Whereas the majority of studies focused on the preoperative setting, there are scarce data on the imaging features of LNs on MRI in the postoperative period. Kim et al investigated the morphology of axillary LNs on ultrasound in the postoperative period.25 The authors reviewed 1796 studies from 874 asymptomatic patients after mastectomy and found that only 22 suspicious LNs were detected on surveillance ultrasound, six of which represented nodal metastasis on biopsy. In our study, we also showed that the incidence of abnormal LNs after surgery for breast cancer is low and that the majority of suspicious LNs detected in the postoperative period are benign.

In our study, no occurrence of lack of fatty hilum, irregularity, heterogeneity, matting, or axillary LN asymmetry was observed. Increase in long axis and cortical thickness of axillary and intramammary LNs occurred in 10% of cases, which most likely represented benign sequelae of surgery and adjuvant treatment, since no recurrence was detected at 2‐year clinical and imaging follow‐up. These results indicate that in patients with negative axilla and LN enlargement in the first year after surgery, short‐term imaging follow‐up may be an adequate alternative to LN biopsy.

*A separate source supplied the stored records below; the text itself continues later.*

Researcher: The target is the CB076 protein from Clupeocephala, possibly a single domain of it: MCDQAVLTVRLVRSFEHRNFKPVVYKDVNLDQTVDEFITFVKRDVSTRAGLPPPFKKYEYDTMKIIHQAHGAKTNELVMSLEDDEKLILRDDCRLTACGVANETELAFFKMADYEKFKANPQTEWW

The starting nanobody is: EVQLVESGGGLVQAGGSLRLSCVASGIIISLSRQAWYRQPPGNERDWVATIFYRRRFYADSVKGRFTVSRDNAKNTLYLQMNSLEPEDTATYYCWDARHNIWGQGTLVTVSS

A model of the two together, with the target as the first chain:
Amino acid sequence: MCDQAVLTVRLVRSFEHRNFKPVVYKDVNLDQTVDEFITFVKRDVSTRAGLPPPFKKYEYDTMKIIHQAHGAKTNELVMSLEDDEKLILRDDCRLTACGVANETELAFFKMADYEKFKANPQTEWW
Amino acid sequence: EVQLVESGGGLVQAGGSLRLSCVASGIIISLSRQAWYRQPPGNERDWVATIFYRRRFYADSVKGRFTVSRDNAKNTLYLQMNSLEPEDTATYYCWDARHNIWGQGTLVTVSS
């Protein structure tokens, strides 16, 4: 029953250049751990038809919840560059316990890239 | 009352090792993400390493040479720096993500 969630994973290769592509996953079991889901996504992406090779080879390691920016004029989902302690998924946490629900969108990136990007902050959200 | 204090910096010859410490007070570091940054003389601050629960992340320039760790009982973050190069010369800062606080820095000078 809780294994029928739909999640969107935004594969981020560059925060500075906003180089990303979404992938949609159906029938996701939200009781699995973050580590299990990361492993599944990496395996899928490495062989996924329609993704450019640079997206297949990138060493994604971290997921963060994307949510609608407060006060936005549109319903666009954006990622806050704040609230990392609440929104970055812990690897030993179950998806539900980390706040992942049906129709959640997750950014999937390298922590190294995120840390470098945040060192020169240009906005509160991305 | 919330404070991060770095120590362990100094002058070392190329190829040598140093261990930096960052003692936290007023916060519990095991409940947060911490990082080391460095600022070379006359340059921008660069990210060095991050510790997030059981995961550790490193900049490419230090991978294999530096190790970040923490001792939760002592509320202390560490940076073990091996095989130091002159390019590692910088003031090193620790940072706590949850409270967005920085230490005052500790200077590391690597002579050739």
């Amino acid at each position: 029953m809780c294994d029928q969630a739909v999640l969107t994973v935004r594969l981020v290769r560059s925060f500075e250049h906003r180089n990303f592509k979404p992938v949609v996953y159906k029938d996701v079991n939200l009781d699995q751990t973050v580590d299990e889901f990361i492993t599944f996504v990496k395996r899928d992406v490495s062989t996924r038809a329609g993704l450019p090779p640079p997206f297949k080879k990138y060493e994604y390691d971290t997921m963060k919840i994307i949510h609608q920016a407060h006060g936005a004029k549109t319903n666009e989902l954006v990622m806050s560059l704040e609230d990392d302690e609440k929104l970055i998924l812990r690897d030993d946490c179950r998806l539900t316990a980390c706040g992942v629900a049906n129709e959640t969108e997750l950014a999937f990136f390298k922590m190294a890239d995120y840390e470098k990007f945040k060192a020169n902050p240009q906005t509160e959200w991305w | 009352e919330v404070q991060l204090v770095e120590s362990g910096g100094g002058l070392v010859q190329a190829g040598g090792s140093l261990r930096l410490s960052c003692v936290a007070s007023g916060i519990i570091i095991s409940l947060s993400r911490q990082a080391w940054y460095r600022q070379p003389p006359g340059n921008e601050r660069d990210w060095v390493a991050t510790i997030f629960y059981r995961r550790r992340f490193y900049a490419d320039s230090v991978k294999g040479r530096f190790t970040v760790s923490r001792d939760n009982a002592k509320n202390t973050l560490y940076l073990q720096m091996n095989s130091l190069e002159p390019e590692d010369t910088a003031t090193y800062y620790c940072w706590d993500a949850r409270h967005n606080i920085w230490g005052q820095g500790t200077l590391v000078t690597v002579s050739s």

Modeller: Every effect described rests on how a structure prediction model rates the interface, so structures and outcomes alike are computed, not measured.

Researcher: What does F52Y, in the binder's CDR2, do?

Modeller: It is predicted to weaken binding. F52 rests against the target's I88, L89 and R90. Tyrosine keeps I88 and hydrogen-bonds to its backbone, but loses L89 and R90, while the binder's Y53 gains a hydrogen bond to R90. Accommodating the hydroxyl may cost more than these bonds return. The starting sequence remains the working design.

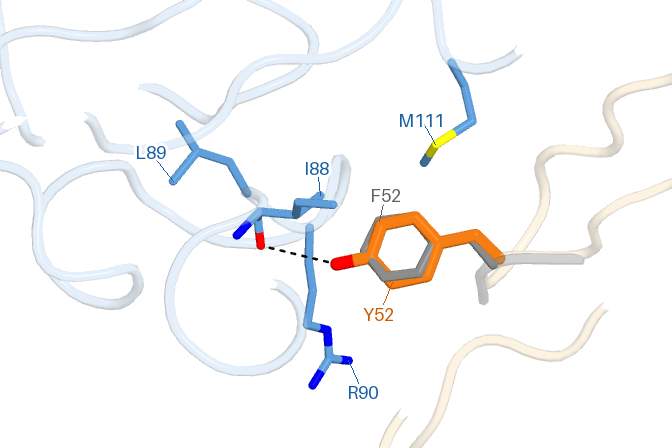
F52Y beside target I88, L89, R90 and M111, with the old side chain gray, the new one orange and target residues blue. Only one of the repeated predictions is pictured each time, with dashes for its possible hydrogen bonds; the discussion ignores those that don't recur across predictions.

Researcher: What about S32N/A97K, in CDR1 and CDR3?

Our retrospective study has some limitations. Only one patient had an MRI study within 3 months after surgery; thus, insights into the early postoperative period are limited. We only included patients with clinically negative axilla and breast‐conserving surgery; thus, our results should only be considered relevant for this specific population. In addition, our relatively small population can also be seen as one limitation; thus, prospective studies with a larger number of patients are needed to better understand the imaging aspects of LNs on MRI in the postoperative period. Lastly, even though the postoperative MRIs were performed during or after completion of adjuvant treatment, and patients with postoperative nodal enlargement showed no signs of recurrence on 2‐year follow‐up, there is a slight possibility that some LN enlargements could be attributed to metastatic disease in patients with false negative sentinel LN biopsy.

In conclusion, LN enlargement and cortical thickening may be observed in a few patients in the postoperative period. In patients with clinically negative axilla, these changes in morphology are often related to treatment and favor short‐term follow‐up as an alternative to LN biopsy.